Trump has voiced interest in a quick, new Gaza cease-fire and the return of the Israeli hostages. But Trump’s Gaza strategy is strikingly different from his regional one. Washington is seeking a common ground with Tehran, despite threatening its rulers with negative consequences if they keep their uranium enrichment program. In Gaza, however, Trump has signaled that he is fine with Israel’s continued fighting and its retention of freshly occupied territory in the enclave. The United States is keeping an open channel to Hamas. Although the contacts are limited to the evasive hostage-for-truce deal, they give Hamas—which Washington considers a designated terrorist group—unprecedented U.S. recognition as an interlocutor.

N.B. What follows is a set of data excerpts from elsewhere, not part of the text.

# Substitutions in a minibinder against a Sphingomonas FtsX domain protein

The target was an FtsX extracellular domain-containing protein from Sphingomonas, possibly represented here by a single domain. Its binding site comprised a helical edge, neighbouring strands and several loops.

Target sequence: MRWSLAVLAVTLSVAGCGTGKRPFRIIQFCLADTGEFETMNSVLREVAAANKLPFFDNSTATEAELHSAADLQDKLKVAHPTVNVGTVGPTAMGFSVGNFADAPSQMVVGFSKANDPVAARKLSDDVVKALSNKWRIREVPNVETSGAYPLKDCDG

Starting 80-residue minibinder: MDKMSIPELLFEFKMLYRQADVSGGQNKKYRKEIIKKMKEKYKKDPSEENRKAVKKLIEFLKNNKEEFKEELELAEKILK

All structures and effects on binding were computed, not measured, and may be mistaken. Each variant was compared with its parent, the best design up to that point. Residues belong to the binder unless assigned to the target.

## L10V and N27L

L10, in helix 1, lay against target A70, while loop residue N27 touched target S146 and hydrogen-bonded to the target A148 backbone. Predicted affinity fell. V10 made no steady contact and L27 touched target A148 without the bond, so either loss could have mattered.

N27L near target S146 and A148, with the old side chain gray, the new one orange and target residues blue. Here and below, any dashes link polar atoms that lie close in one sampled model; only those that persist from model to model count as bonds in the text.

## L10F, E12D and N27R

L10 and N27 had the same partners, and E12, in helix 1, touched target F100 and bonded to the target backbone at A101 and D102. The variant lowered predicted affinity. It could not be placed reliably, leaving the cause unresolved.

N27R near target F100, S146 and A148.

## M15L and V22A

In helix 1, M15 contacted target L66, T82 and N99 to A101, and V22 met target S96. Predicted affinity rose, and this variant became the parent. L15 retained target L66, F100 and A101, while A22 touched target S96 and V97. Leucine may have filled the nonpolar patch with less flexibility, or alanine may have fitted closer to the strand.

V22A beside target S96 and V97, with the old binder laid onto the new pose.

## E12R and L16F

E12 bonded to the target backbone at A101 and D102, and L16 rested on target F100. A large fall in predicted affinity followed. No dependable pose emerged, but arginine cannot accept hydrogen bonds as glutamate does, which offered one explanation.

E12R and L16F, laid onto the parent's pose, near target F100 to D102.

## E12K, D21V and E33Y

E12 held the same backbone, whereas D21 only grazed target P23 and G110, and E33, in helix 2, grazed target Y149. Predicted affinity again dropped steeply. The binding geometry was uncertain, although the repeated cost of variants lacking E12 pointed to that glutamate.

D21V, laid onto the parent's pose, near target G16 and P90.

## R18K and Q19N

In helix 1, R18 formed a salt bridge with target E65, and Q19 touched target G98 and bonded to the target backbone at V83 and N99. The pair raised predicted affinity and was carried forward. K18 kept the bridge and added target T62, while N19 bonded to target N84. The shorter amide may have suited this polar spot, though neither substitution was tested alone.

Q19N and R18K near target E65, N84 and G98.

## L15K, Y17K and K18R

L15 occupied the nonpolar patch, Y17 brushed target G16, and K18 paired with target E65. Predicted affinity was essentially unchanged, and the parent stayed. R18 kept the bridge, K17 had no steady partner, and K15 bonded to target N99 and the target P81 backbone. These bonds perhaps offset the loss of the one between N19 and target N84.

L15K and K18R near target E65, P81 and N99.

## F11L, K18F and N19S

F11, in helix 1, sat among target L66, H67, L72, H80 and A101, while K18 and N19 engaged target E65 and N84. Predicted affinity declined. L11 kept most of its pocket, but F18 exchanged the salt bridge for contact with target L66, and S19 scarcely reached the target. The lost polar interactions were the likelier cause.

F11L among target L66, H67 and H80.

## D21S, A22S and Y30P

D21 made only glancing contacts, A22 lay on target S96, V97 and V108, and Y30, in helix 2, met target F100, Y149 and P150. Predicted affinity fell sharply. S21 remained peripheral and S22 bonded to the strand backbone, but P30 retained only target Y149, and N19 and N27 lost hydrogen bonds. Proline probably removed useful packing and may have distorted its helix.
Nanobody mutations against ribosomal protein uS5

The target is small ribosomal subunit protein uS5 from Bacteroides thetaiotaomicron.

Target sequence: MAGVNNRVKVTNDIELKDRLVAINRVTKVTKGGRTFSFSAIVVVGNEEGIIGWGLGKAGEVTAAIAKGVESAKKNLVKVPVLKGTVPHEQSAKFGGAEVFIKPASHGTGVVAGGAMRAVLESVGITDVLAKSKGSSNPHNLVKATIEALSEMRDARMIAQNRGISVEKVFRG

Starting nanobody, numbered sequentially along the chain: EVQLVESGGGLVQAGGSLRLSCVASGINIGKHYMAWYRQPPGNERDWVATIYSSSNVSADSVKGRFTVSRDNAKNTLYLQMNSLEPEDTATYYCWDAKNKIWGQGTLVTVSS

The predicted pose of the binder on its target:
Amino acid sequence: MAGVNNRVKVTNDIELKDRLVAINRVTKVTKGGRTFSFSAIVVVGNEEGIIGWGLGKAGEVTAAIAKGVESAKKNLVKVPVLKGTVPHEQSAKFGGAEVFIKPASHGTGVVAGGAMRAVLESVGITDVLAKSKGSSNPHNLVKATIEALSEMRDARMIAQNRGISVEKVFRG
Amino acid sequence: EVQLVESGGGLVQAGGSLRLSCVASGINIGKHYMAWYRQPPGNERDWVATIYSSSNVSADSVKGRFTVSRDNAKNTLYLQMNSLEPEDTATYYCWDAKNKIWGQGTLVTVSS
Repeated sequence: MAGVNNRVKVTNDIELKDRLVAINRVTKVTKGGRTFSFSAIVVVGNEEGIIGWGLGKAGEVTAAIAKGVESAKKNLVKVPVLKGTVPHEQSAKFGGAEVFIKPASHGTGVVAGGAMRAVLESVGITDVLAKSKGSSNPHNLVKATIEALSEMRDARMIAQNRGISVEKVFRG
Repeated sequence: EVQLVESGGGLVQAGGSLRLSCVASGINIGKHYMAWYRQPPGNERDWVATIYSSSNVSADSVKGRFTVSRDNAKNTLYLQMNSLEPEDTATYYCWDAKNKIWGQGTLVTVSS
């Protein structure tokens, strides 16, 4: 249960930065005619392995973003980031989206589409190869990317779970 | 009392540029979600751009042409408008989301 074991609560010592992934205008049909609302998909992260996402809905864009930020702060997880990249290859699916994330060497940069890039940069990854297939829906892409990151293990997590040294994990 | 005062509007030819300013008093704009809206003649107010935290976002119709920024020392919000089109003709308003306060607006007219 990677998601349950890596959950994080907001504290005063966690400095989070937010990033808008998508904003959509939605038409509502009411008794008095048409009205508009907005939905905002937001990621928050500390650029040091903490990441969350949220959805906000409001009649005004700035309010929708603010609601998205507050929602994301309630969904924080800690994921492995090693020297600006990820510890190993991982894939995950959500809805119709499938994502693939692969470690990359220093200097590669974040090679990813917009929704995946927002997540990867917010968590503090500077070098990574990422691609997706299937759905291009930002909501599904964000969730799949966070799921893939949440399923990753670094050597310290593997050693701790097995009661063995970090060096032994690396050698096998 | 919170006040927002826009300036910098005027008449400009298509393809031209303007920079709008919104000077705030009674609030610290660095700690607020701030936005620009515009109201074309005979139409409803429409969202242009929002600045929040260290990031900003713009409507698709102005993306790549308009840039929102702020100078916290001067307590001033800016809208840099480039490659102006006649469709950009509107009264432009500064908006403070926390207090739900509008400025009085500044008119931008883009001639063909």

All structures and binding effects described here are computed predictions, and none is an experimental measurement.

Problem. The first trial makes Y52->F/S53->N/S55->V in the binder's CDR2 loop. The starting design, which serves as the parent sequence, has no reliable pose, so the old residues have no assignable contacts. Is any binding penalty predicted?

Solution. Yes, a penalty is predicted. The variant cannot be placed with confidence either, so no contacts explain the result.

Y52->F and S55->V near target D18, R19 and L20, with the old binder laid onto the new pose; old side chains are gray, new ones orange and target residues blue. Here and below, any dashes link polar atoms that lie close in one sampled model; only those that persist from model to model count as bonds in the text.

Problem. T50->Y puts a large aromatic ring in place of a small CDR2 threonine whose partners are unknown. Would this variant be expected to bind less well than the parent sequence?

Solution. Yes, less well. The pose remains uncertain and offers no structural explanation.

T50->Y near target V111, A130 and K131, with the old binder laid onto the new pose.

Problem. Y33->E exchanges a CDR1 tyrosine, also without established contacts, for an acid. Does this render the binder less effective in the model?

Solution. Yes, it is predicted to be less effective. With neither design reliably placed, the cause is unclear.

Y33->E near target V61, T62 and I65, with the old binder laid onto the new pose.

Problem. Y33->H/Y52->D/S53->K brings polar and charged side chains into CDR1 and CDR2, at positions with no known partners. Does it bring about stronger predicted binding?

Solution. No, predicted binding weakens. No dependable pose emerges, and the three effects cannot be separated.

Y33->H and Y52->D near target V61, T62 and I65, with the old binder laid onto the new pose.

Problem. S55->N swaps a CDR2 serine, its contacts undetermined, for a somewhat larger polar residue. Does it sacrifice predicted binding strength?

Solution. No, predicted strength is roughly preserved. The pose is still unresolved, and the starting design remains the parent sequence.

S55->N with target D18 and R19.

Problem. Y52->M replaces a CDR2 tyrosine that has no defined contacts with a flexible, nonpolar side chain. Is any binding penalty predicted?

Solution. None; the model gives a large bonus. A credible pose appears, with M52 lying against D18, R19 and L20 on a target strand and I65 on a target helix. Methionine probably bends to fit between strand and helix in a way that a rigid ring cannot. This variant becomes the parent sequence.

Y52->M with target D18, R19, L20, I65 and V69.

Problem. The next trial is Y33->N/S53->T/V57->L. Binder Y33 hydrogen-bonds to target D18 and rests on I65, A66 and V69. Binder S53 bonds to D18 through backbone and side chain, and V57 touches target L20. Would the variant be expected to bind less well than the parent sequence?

Trump’s behavior, in other words, does not mark a fundamental shift in U.S.-Israeli relations. Rather, freed from reelection concerns and with full control over Congress, Trump has returned Washington’s Middle East policy to its age-old basis. The United States will cut its own path when it comes to the region and beyond. But it will stand by Israel when it comes to the Palestinians, and it will continuously protect the country. Netanyahu has had to accept, however grudgingly, that Trump will no longer bow to his requests on Iran. But just like all his predecessors, Netanyahu retains a free hand in Gaza and the West Bank. He can move ahead with his plans to destroy and depopulate the former and to annex territory in the latter. He ultimately might not take these measures, thanks to broader international pressure or shifts in domestic public opinion or because he strikes a deal to normalize ties with Saudi Arabia. But he will still have ravaged Gaza with American consent.